Task brief -
A verbatim copy is needed of the lines below from the one containing "The first trial" up to and including the one containing "Phe31Asn, with the", excluding pictures.

=====

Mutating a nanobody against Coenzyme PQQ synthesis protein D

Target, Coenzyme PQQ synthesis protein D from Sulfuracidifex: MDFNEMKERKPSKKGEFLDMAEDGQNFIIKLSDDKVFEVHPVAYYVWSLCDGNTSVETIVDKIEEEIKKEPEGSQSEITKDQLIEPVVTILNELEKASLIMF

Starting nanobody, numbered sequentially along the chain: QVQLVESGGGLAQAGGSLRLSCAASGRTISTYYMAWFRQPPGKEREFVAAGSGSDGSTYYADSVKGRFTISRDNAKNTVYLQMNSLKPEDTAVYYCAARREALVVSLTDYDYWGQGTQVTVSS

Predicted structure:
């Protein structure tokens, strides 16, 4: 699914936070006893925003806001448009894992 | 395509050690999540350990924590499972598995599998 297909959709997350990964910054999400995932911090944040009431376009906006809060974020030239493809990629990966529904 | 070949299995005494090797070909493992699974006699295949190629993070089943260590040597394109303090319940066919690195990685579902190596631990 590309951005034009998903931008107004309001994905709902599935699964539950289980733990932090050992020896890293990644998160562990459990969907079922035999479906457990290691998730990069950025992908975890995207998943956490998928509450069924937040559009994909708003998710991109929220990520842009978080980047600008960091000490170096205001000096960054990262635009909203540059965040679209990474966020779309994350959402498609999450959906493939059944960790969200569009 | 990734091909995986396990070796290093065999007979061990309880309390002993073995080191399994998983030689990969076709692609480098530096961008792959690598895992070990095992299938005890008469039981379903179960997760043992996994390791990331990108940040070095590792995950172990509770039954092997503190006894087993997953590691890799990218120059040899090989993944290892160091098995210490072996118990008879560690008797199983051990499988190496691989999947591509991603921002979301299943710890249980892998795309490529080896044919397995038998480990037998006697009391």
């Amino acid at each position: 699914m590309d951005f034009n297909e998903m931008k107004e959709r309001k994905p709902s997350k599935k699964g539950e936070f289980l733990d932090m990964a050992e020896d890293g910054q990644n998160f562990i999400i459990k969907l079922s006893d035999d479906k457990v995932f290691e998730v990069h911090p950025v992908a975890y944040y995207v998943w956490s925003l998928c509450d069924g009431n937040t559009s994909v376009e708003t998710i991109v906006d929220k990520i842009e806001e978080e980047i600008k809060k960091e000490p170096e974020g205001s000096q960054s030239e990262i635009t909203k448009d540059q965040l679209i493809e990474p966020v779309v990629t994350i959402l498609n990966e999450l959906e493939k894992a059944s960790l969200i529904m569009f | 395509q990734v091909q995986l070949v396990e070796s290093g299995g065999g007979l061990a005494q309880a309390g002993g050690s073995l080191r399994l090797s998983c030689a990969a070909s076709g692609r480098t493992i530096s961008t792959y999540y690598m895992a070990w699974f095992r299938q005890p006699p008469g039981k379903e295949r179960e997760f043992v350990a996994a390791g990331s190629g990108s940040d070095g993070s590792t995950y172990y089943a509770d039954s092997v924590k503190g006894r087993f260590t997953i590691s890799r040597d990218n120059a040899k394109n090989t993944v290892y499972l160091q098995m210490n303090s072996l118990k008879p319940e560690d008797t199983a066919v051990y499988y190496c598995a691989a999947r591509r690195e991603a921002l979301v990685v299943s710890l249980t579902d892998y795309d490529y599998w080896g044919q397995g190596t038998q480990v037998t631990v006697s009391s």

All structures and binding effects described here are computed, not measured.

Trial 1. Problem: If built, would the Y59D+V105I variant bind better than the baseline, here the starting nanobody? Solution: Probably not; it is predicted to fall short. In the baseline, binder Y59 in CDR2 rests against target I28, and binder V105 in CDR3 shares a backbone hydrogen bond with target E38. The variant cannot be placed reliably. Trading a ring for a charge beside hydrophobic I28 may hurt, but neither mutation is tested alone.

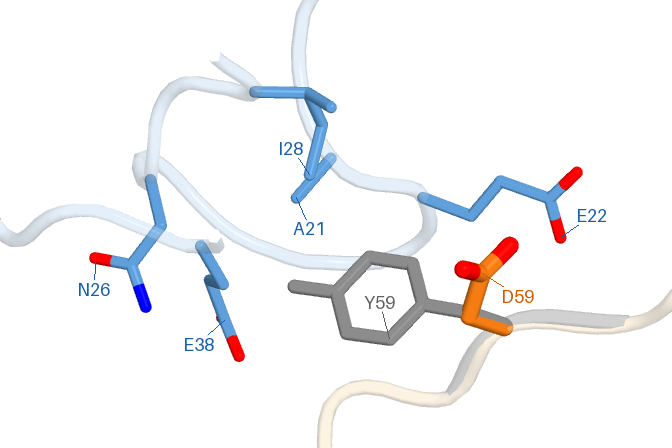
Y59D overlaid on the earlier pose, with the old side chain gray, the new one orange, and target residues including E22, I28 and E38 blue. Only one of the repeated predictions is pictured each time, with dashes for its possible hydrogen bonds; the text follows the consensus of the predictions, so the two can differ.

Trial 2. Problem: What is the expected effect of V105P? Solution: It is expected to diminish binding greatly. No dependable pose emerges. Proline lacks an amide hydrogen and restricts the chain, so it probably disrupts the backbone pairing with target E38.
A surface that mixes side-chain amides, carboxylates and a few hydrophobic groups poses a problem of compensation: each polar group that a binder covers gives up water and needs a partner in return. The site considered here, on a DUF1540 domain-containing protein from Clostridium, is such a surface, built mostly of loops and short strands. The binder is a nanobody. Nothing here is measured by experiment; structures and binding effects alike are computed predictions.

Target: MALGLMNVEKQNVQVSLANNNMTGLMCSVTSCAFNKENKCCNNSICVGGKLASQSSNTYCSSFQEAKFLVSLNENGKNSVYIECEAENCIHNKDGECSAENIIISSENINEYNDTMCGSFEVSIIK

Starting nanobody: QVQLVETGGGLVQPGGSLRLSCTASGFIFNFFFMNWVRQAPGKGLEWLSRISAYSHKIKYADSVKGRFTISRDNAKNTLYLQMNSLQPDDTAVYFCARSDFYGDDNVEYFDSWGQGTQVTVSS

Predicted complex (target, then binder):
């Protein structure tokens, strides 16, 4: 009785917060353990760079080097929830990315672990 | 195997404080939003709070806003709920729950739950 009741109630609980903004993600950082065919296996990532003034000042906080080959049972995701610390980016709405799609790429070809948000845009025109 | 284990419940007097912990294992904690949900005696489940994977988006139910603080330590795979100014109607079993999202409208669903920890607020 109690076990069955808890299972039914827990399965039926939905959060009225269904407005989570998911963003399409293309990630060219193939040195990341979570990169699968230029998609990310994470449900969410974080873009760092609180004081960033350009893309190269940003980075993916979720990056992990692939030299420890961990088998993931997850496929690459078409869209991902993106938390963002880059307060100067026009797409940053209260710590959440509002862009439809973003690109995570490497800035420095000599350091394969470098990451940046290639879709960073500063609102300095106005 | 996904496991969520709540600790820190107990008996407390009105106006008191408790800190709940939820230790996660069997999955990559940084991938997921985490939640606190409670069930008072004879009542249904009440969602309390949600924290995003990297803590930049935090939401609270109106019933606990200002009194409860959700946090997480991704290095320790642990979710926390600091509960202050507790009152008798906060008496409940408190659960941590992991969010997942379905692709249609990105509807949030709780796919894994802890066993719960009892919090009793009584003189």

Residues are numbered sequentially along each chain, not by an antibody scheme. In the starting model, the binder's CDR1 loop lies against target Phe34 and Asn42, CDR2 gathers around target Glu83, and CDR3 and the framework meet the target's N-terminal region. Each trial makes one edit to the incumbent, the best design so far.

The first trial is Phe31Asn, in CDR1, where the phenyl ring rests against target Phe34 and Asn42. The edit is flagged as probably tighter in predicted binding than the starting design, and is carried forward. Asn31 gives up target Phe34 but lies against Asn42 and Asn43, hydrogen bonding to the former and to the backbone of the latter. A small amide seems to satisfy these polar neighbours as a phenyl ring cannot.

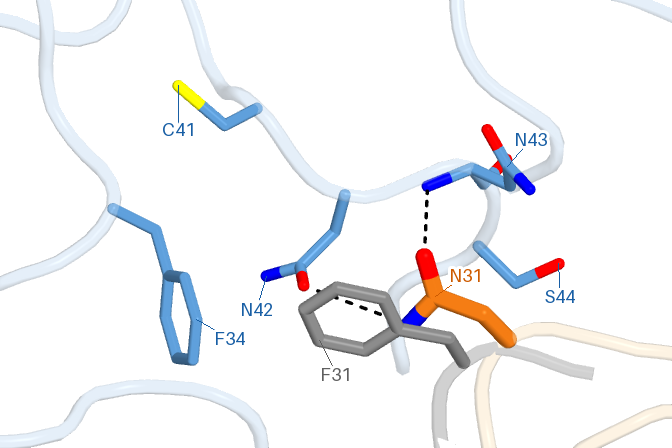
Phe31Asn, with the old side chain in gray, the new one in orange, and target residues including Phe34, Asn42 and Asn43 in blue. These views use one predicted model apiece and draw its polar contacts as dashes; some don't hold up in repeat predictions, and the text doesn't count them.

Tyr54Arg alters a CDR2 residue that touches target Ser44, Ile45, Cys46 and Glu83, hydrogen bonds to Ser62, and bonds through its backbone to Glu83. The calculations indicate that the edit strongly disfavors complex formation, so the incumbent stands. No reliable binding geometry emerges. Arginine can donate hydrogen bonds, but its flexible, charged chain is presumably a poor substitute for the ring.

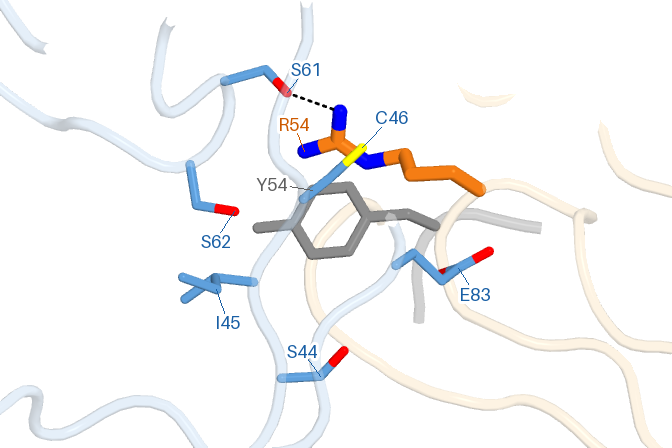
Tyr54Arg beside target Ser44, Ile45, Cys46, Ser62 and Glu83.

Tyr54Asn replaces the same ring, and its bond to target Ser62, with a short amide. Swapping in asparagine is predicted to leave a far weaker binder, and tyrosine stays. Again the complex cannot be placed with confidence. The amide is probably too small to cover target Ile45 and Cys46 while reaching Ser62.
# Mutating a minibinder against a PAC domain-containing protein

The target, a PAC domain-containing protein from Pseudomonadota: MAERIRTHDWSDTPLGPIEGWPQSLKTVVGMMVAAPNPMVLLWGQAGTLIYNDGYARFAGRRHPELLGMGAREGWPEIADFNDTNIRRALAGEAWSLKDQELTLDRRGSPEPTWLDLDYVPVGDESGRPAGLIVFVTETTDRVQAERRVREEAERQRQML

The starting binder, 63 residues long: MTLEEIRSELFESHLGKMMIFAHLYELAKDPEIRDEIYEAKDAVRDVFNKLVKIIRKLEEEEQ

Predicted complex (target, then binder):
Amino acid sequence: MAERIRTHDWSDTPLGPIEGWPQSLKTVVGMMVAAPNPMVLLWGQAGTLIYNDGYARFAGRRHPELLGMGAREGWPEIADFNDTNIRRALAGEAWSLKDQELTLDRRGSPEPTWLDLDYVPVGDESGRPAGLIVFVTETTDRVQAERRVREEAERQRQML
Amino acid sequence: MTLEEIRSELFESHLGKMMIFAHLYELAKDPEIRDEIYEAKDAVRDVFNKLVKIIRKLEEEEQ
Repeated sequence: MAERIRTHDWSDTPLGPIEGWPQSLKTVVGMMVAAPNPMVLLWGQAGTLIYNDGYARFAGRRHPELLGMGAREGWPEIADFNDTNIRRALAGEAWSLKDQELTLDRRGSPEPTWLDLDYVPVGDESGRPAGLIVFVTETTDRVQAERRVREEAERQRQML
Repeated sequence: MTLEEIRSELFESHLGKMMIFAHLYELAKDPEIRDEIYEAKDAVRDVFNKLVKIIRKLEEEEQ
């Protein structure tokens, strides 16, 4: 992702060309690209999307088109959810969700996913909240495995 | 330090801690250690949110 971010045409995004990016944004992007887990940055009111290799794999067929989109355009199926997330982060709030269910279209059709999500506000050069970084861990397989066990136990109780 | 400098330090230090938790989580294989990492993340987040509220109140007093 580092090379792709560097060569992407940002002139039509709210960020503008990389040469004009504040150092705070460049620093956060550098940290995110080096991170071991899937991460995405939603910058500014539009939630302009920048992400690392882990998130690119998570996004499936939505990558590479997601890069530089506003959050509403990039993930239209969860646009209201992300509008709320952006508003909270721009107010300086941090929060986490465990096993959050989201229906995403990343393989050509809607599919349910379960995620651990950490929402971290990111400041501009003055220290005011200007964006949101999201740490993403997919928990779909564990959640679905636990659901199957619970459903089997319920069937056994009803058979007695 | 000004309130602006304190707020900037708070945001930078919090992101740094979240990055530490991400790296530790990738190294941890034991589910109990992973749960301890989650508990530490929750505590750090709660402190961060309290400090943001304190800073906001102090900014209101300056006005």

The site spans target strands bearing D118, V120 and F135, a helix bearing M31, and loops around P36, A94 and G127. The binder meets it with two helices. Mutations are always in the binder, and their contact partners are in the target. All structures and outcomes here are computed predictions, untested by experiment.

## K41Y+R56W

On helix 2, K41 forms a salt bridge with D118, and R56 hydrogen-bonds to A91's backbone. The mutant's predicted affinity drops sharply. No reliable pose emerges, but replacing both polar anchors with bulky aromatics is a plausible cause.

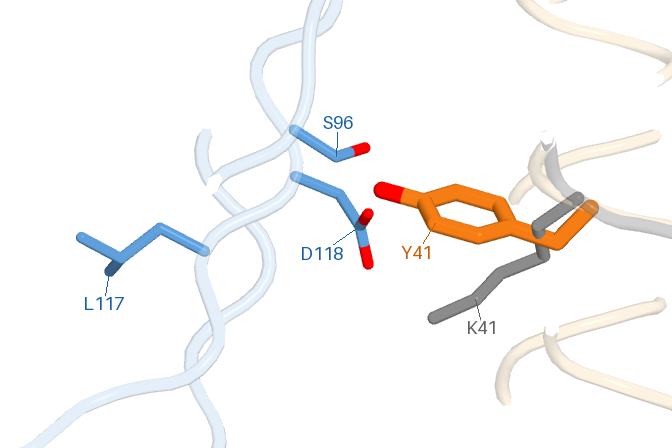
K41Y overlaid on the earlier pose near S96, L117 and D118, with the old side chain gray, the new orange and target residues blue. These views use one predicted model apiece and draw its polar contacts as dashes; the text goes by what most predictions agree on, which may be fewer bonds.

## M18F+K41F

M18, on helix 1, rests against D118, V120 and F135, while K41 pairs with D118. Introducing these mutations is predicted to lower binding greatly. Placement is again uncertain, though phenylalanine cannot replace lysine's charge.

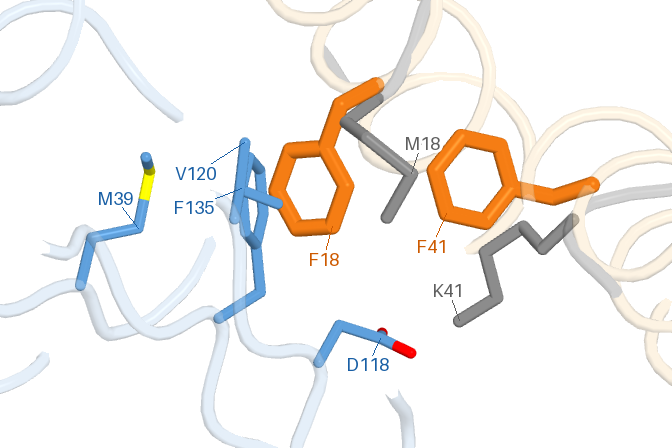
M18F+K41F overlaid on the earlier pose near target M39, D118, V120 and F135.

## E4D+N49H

=====

Problem solution -
The first trial is Phe31Asn, in CDR1, where the phenyl ring rests against target Phe34 and Asn42. The edit is flagged as probably tighter in predicted binding than the starting design, and is carried forward. Asn31 gives up target Phe34 but lies against Asn42 and Asn43, hydrogen bonding to the former and to the backbone of the latter. A small amide seems to satisfy these polar neighbours as a phenyl ring cannot.

Phe31Asn, with the old side chain in gray, the new one in orange, and target residues including Phe34, Asn42 and Asn43 in blue. These views use one predicted model apiece and draw its polar contacts as dashes; some don't hold up in repeat predictions, and the text doesn't count them.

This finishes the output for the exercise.